Entries taken from a collection:
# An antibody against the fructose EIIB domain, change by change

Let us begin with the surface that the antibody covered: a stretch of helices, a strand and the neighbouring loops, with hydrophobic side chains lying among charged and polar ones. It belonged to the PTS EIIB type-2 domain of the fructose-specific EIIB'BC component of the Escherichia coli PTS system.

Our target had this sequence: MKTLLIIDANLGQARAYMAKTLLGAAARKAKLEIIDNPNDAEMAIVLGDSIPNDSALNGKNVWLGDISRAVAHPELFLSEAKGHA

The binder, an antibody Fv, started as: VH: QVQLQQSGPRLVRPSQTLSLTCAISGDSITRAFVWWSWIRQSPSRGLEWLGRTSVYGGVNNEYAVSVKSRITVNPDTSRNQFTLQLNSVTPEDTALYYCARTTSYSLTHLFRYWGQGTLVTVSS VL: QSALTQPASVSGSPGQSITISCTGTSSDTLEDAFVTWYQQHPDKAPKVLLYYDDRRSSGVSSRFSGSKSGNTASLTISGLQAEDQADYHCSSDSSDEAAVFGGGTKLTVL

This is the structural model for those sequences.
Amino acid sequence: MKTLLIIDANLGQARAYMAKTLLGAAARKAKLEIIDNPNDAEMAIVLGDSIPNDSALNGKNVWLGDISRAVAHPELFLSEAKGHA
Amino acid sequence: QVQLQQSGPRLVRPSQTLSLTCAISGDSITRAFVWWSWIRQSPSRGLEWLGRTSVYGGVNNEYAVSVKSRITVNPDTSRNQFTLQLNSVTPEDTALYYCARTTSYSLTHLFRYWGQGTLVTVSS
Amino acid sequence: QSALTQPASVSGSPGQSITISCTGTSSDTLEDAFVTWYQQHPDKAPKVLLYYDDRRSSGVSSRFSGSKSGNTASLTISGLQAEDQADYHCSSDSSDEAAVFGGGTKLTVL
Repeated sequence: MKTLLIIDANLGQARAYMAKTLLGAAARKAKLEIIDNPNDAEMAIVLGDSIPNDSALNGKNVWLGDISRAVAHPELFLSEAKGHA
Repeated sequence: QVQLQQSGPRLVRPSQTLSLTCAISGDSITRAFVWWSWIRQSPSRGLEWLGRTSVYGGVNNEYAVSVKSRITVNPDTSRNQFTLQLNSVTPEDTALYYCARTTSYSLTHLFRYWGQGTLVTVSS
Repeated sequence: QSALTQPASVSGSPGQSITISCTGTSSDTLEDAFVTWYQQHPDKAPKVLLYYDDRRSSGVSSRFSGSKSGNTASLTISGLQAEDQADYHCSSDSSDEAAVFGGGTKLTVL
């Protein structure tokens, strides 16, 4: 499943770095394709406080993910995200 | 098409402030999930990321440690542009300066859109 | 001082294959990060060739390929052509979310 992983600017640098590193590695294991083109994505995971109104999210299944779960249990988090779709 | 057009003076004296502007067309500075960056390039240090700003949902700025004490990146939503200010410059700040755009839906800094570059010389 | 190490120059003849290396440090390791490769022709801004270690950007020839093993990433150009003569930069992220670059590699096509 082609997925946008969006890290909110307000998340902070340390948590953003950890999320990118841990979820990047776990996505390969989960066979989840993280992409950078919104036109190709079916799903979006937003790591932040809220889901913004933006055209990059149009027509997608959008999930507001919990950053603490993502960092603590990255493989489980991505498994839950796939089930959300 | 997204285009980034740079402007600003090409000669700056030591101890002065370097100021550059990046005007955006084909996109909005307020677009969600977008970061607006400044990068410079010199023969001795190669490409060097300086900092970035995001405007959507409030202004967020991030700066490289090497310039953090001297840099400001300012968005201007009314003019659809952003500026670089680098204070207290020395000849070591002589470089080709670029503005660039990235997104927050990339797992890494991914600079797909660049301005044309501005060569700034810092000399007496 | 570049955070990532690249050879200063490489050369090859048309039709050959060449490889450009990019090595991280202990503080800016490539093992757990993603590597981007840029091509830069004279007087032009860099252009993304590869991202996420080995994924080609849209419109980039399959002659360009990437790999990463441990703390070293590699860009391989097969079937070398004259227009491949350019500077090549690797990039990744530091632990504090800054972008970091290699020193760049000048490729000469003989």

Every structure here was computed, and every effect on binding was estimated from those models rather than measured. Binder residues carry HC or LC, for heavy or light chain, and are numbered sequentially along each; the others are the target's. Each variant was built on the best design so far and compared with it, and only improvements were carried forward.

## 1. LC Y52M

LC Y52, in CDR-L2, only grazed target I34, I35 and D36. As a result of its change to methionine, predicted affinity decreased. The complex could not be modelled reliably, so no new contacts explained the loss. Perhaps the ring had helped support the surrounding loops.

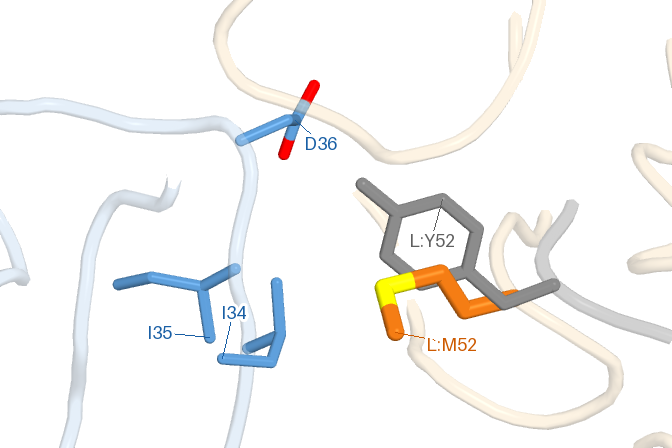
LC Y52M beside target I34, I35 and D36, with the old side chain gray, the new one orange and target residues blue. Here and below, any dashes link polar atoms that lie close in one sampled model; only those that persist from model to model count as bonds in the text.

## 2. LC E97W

## Task item
Starting at the line that contains "## 1. LC Y52M", reproduce exactly and only the lines through the end of the entries above, with the pictures excluded.

## Completed exercise
## 1. LC Y52M

LC Y52, in CDR-L2, only grazed target I34, I35 and D36. As a result of its change to methionine, predicted affinity decreased. The complex could not be modelled reliably, so no new contacts explained the loss. Perhaps the ring had helped support the surrounding loops.

LC Y52M beside target I34, I35 and D36, with the old side chain gray, the new one orange and target residues blue. Here and below, any dashes link polar atoms that lie close in one sampled model; only those that persist from model to model count as bonds in the text.

## 2. LC E97W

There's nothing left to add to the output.